--- TASK BRIEF ---
Your reply should hold every record exactly as given, with no pictures in it.

Stored data entries:

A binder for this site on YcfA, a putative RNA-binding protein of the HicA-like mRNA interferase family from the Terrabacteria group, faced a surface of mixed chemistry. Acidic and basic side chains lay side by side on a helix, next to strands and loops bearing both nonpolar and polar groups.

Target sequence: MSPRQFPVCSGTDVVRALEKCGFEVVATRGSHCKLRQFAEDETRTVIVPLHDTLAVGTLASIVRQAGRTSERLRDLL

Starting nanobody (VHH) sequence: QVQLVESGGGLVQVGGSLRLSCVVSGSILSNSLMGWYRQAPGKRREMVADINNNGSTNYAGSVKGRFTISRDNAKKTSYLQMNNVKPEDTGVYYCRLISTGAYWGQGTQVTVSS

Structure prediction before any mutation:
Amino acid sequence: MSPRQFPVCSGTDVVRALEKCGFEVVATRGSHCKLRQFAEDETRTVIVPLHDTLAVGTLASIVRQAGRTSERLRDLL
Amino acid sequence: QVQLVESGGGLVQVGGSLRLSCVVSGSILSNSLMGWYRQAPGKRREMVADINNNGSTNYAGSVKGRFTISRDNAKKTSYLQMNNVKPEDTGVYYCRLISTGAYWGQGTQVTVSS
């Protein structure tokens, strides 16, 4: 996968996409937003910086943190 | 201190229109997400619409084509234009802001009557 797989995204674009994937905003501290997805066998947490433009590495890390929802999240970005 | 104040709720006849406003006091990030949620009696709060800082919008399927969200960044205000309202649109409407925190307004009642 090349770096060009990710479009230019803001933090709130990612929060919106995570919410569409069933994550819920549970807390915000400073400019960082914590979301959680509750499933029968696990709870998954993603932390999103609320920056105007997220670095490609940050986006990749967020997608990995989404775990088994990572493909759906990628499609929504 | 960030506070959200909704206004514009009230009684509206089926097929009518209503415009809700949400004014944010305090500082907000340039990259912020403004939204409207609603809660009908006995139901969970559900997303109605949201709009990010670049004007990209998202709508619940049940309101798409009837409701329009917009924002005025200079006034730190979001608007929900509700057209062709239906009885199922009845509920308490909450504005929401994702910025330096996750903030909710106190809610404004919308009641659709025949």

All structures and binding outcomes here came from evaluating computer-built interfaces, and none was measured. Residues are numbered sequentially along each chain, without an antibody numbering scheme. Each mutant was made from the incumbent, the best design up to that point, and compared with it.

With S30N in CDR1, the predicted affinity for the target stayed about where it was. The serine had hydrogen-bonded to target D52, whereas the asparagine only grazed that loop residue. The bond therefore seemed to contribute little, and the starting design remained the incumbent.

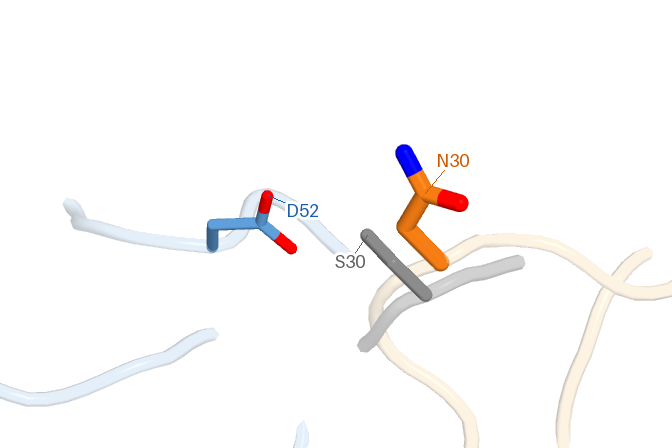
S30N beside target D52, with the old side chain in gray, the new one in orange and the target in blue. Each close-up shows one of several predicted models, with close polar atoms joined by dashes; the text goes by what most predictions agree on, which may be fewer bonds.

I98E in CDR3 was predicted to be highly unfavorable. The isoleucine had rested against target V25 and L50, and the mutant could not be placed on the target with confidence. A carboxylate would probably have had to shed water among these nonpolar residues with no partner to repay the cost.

--- WRITTEN SOLUTION ---
A binder for this site on YcfA, a putative RNA-binding protein of the HicA-like mRNA interferase family from the Terrabacteria group, faced a surface of mixed chemistry. Acidic and basic side chains lay side by side on a helix, next to strands and loops bearing both nonpolar and polar groups.

Target sequence: MSPRQFPVCSGTDVVRALEKCGFEVVATRGSHCKLRQFAEDETRTVIVPLHDTLAVGTLASIVRQAGRTSERLRDLL

Starting nanobody (VHH) sequence: QVQLVESGGGLVQVGGSLRLSCVVSGSILSNSLMGWYRQAPGKRREMVADINNNGSTNYAGSVKGRFTISRDNAKKTSYLQMNNVKPEDTGVYYCRLISTGAYWGQGTQVTVSS

Structure prediction before any mutation:
Amino acid sequence: MSPRQFPVCSGTDVVRALEKCGFEVVATRGSHCKLRQFAEDETRTVIVPLHDTLAVGTLASIVRQAGRTSERLRDLL
Amino acid sequence: QVQLVESGGGLVQVGGSLRLSCVVSGSILSNSLMGWYRQAPGKRREMVADINNNGSTNYAGSVKGRFTISRDNAKKTSYLQMNNVKPEDTGVYYCRLISTGAYWGQGTQVTVSS
């Protein structure tokens, strides 16, 4: 996968996409937003910086943190 | 201190229109997400619409084509234009802001009557 797989995204674009994937905003501290997805066998947490433009590495890390929802999240970005 | 104040709720006849406003006091990030949620009696709060800082919008399927969200960044205000309202649109409407925190307004009642 090349770096060009990710479009230019803001933090709130990612929060919106995570919410569409069933994550819920549970807390915000400073400019960082914590979301959680509750499933029968696990709870998954993603932390999103609320920056105007997220670095490609940050986006990749967020997608990995989404775990088994990572493909759906990628499609929504 | 960030506070959200909704206004514009009230009684509206089926097929009518209503415009809700949400004014944010305090500082907000340039990259912020403004939204409207609603809660009908006995139901969970559900997303109605949201709009990010670049004007990209998202709508619940049940309101798409009837409701329009917009924002005025200079006034730190979001608007929900509700057209062709239906009885199922009845509920308490909450504005929401994702910025330096996750903030909710106190809610404004919308009641659709025949």

All structures and binding outcomes here came from evaluating computer-built interfaces, and none was measured. Residues are numbered sequentially along each chain, without an antibody numbering scheme. Each mutant was made from the incumbent, the best design up to that point, and compared with it.

With S30N in CDR1, the predicted affinity for the target stayed about where it was. The serine had hydrogen-bonded to target D52, whereas the asparagine only grazed that loop residue. The bond therefore seemed to contribute little, and the starting design remained the incumbent.

S30N beside target D52, with the old side chain in gray, the new one in orange and the target in blue. Each close-up shows one of several predicted models, with close polar atoms joined by dashes; the text goes by what most predictions agree on, which may be fewer bonds.

I98E in CDR3 was predicted to be highly unfavorable. The isoleucine had rested against target V25 and L50, and the mutant could not be placed on the target with confidence. A carboxylate would probably have had to shed water among these nonpolar residues with no partner to repay the cost.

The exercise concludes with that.